[レポート]本当に大切なものは余白から生み出される。ゆるい1on1のススメ

2021.01.06

はじめに

こんにちは、かみとです。2021年1月6日~9日の日程で開催中のReagional Scrum Gathering Tokyo 2021の参加レポートです。

今回は御茶ノ水ソラシティ会場とオンラインのハイブリッド開催となりました。本当は現地で参加したかったのですが、covid-19の状況が芳しくないこともあり、オンラインで参加することにしました。どちらでも参加できる環境を用意してくれた運営の方に感謝です。
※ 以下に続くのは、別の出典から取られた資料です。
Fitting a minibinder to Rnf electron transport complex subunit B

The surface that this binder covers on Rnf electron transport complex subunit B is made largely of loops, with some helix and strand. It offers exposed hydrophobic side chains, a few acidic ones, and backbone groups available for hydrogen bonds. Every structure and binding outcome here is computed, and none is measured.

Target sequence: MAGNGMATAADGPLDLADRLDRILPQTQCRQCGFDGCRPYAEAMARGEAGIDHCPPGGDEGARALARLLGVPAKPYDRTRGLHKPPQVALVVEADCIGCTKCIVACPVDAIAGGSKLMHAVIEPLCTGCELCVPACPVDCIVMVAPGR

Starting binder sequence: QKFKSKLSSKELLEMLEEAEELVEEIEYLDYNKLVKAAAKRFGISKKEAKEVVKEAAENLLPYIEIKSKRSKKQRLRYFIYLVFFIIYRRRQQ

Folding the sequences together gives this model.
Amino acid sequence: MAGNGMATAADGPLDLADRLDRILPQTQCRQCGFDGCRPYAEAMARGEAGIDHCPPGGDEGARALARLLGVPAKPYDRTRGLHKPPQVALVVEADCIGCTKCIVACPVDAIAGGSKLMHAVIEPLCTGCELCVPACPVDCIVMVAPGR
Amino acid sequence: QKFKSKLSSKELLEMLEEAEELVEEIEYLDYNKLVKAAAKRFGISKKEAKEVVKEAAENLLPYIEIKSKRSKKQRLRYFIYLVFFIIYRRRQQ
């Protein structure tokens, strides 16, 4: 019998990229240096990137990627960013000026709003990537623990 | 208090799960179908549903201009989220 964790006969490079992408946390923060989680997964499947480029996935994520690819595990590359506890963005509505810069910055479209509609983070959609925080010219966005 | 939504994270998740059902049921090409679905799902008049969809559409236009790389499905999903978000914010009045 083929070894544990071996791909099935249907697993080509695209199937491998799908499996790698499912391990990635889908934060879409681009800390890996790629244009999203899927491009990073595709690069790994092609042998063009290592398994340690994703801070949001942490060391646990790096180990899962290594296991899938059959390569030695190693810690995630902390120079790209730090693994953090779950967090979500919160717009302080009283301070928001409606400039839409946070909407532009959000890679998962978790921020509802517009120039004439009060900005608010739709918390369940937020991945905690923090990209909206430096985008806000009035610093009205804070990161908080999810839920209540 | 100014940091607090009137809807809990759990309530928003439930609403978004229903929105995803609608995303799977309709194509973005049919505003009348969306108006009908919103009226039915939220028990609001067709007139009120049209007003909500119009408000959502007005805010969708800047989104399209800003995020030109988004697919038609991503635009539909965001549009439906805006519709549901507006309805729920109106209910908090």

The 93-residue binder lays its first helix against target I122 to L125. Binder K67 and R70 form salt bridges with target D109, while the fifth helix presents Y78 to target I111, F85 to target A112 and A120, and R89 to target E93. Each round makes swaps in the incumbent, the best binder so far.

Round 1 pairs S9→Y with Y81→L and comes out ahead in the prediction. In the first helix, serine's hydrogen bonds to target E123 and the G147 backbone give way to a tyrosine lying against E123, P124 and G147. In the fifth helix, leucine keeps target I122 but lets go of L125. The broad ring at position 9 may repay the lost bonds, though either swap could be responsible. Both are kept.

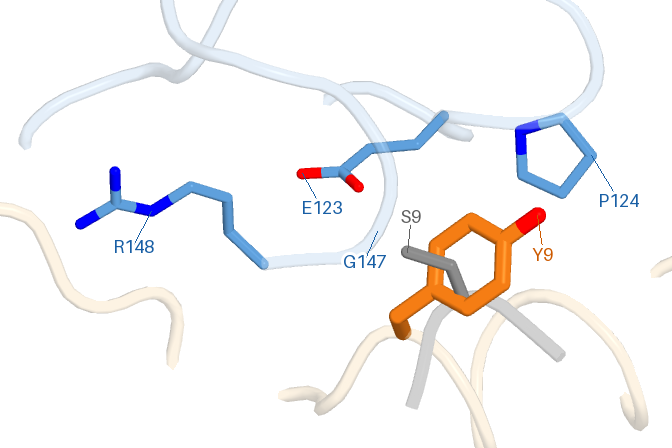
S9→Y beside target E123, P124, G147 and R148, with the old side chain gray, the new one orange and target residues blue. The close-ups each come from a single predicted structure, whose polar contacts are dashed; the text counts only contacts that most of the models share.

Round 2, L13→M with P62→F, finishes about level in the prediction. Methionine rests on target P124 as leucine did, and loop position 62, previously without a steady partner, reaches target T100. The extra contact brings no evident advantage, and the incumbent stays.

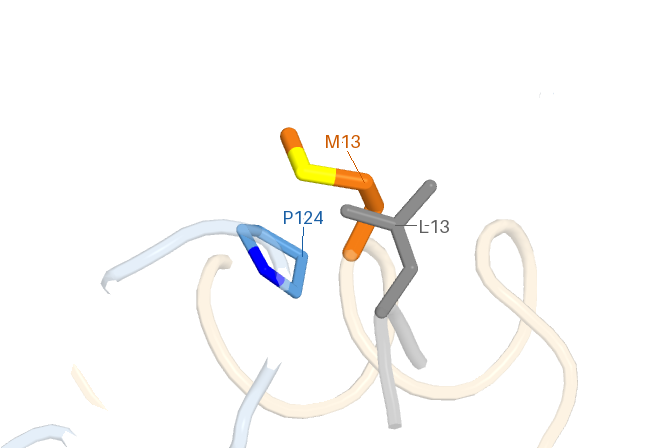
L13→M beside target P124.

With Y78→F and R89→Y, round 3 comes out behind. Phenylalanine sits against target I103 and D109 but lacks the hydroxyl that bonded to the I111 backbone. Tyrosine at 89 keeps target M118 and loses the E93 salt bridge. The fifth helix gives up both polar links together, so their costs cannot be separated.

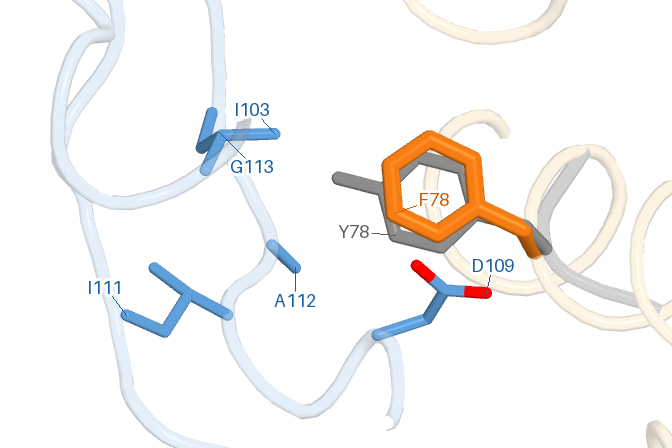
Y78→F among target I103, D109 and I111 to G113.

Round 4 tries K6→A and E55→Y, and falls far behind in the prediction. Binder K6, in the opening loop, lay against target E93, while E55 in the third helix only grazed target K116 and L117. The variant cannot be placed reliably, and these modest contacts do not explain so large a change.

まず一本目として、本当に大切なものは余白から生み出される。ゆるい1on1のススメのレポートです。

スライド

「本当に大切なものは余白から生み出される。ゆるい1on1のススメ」

登壇者

  • 長南理恵さん
    • LINE株式会社
    • アジャイルコーチ
  • Akiさん
    • 組織変容コーチ
    • チームコーチ
    • システムコーチ
    • エグゼクティブ・コーチ
    • ライフコーチ
    • etc

セッションレポート

1on1には様々な形がある

  • いろんな書籍が出版されている

1on1で起こりやすいモヤモヤ

  • どうしても力関係が出てしまうとか
    • 言えなかったこととかが出てきがち
  • 仕事の話がメインだと問題解決に行きがち
  • 1on1が上手く行く行かないは結局ソフトスキルが影響しているよねとか

興味範囲が近い人との1on1は?

  • 緊張状態のある話もない話もどっちもOK
  • 価値を提供しているかをあまり意識しなくていい
  • ゆるい1on1

ゆるい1on1からわかった5つのこと

その1、私たちの1on1にあるもの、ないもの

  • 1on1やってて何がいいのか??
    • 私たちに合う 1on1
      • 始め方:自分達で造った関係
      • 口癖:「そういえば〜」「全然関係ないんですけど」「話変わるけど〜」
    • もしそうだったら私たちに合わない 1on1
      • 始め方:作られた関係
      • 口癖:(はやく終わんないかな)(この時間なんなんやろ?)(この人は自分をどうしたいんやろ?)..とか考えちゃう

その2、雑談、脱線の重要性

  • 脱線したら本望
  • 盛り上がって脱線することを本懐とする
  • どれくらい脱線できたか
  • なぜ雑談が盛り上がるのか
    • 初対面だから、仲良くなれないというわけではない

その3、余白に溶け出していく情報がある

  • 「そういえばあれさ〜」という空気感
  • 情報・感情の浸透圧
    • 場の圧力が高いと、出そうと思っていた情報は出せるけど、思いつきや突拍子もないことが言いにくい
    • 場の圧力が低いと、思いつきや突拍子もないことが言いやすい。場に情報や感情が溶け出しやすい。余白がある

その4、弱い紐帯の強さ

  • 強い紐帯
    • 家族・親友・職場の同僚など
    • この関係性にばかりフォーカスすると、遮断される危険性
  • 弱い紐帯
    • 友達の友達、知り合いなど
    • ネットワークを促進するメリット
  • 弱い紐帯によってコミュニティがより強くなるのでは

その5、DTA、WAのしごと

  • DTA(Designed Team Alliance)とは
    • チームやパートナー間の意図的な共同関係の構築
    • その場に合ったDTAを選択する
  • WA(Working Agreement)とは
    • 共に活動する上での合意事項
    • チーム全員でつくり、アップデートを繰り返す
    • 一方で、ルールとか決め事が多い
      • どんどん積まれていく、みたいなのは辛いと感じた
  • 「ビジョンが何であるかではなく、ビジョンが何をするかが大切なんだ」by ロバート・フリッツ
    • ビジョンがどういう影響を与えるか、どういう作用をするのかが大事

感想

1on1をする上で、あまり考えなしにやることが多いなとまずは反省しました。1on1の目的って私の場合は、その相手の人となりやコンテキストを知ることで相手に一歩近づいて、何でも相談できたり率直な意見を言えるようになったり、その後のコミュニケーションを円滑にするために行っていたんですが、そのためにどういう場づくりをすればいいのか、アプローチとしてどうすればいいのかというところまではあまり考えていなかったなと。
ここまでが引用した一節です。